[Stored dataset items]

+++

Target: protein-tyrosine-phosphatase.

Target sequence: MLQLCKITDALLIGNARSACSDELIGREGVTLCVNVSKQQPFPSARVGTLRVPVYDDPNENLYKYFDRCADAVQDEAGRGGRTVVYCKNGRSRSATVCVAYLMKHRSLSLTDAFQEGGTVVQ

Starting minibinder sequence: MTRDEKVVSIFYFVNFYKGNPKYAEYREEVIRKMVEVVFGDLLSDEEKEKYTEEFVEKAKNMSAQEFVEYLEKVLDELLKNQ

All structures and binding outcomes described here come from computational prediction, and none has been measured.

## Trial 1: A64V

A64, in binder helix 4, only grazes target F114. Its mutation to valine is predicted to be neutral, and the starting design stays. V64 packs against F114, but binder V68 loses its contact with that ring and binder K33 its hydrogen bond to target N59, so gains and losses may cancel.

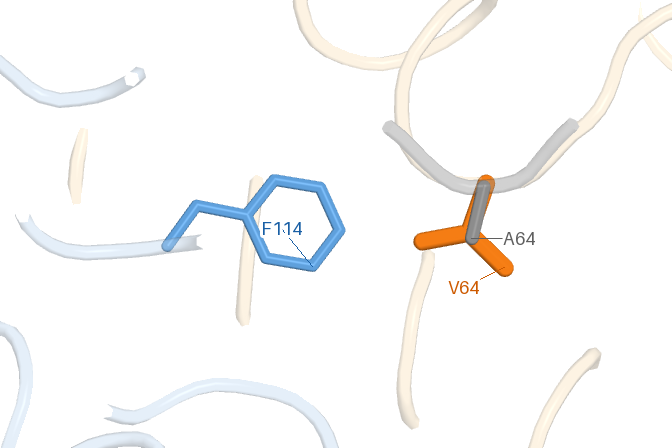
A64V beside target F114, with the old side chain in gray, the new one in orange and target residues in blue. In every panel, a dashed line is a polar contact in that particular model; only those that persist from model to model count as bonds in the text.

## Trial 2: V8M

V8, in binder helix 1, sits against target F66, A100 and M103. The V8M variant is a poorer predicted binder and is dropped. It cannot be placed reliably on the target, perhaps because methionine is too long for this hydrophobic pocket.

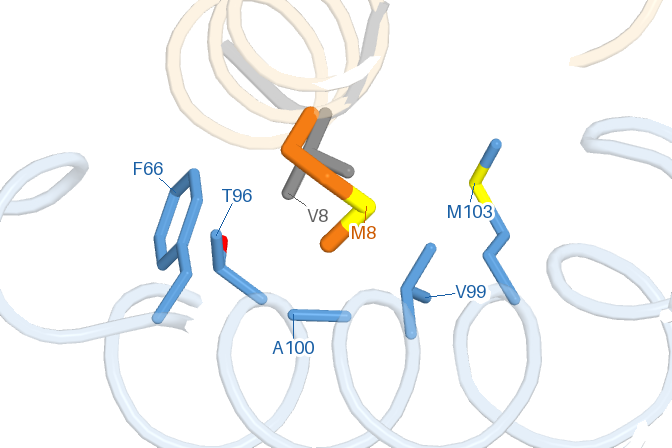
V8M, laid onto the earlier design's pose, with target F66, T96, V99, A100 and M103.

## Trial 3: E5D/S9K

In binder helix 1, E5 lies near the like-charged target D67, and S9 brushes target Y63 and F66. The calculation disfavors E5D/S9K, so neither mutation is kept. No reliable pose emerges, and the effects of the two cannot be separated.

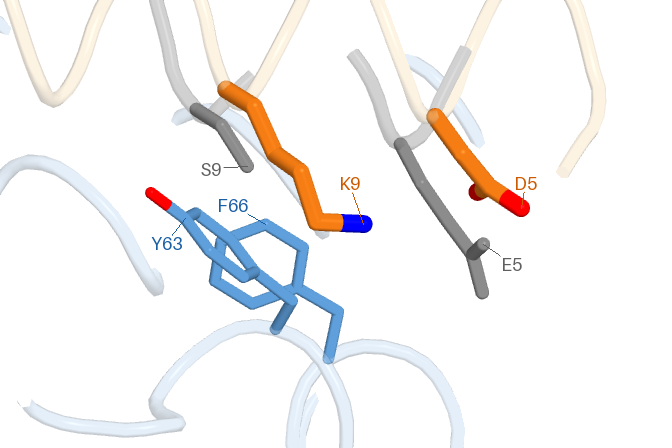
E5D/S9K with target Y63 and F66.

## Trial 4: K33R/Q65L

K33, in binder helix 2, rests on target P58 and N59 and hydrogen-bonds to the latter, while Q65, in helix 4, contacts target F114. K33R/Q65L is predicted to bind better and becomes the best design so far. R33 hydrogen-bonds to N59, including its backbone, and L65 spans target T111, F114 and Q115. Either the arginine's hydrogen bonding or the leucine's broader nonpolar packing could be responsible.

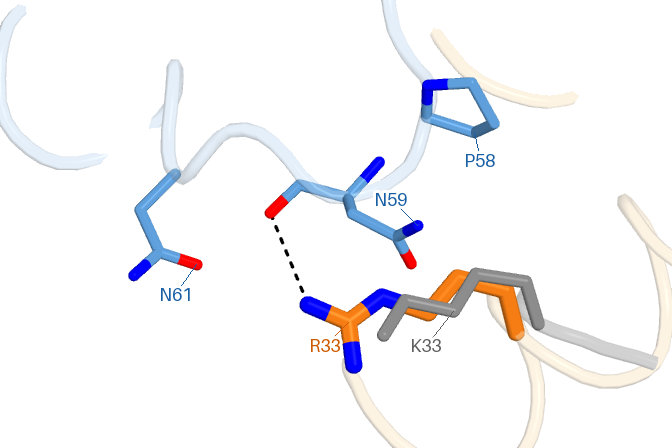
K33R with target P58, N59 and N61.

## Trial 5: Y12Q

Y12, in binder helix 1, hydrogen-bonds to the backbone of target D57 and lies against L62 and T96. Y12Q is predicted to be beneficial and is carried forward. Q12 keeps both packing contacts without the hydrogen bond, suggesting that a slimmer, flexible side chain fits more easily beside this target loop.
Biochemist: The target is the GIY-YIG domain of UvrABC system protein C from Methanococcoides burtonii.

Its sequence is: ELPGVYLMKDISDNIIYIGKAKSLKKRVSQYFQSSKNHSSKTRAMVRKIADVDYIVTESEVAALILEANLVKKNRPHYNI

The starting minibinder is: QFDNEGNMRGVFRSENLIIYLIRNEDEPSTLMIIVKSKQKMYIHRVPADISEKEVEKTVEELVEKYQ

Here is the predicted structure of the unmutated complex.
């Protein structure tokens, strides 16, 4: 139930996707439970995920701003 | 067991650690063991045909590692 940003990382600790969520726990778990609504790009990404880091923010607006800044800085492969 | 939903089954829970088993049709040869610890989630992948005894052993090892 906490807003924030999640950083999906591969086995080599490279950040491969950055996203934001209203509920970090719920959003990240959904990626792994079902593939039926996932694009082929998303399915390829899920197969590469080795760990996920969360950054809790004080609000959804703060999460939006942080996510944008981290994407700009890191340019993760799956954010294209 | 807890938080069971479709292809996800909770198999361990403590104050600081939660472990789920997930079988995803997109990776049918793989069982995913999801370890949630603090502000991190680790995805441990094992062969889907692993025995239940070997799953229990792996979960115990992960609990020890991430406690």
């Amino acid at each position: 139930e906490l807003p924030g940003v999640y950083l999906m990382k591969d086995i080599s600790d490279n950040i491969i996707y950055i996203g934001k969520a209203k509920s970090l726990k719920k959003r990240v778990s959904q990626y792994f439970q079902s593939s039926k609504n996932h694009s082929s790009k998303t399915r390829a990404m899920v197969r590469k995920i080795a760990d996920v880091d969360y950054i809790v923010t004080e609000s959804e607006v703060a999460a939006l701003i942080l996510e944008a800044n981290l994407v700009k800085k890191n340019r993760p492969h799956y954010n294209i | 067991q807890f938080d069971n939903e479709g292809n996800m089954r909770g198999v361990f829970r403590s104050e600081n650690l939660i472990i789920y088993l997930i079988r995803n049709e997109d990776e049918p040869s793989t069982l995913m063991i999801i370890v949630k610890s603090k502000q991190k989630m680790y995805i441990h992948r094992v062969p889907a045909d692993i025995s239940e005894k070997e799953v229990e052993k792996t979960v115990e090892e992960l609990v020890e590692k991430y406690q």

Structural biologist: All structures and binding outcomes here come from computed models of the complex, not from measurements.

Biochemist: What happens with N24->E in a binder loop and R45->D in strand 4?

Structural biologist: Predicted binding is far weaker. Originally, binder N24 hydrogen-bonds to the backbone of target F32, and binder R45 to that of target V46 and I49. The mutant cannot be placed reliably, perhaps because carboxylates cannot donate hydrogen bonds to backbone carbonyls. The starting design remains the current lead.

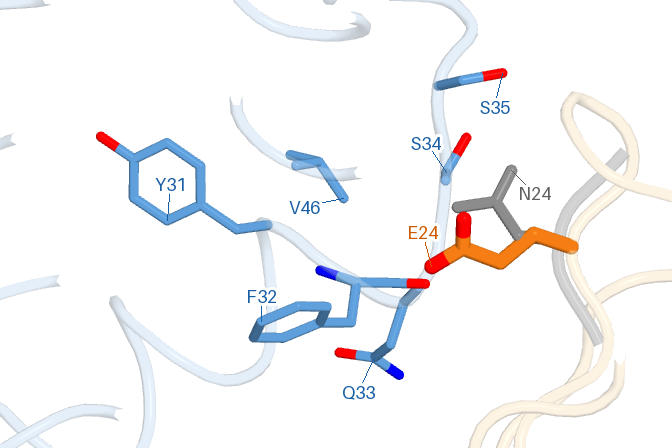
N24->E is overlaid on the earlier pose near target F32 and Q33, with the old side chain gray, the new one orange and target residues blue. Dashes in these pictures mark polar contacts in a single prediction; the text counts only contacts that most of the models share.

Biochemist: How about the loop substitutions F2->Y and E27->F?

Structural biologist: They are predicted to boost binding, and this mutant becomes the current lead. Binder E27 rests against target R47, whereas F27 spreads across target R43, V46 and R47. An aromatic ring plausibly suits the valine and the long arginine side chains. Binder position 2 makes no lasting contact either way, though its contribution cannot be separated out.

+++

PROBLEM TO WORK ON: Search the data for the string "Biochemist" and copy each line where it appears.

REPLY TO THE TASK:
Biochemist: The target is the GIY-YIG domain of UvrABC system protein C from Methanococcoides burtonii.
Biochemist: What happens with N24->E in a binder loop and R45->D in strand 4?
Biochemist: How about the loop substitutions F2->Y and E27->F?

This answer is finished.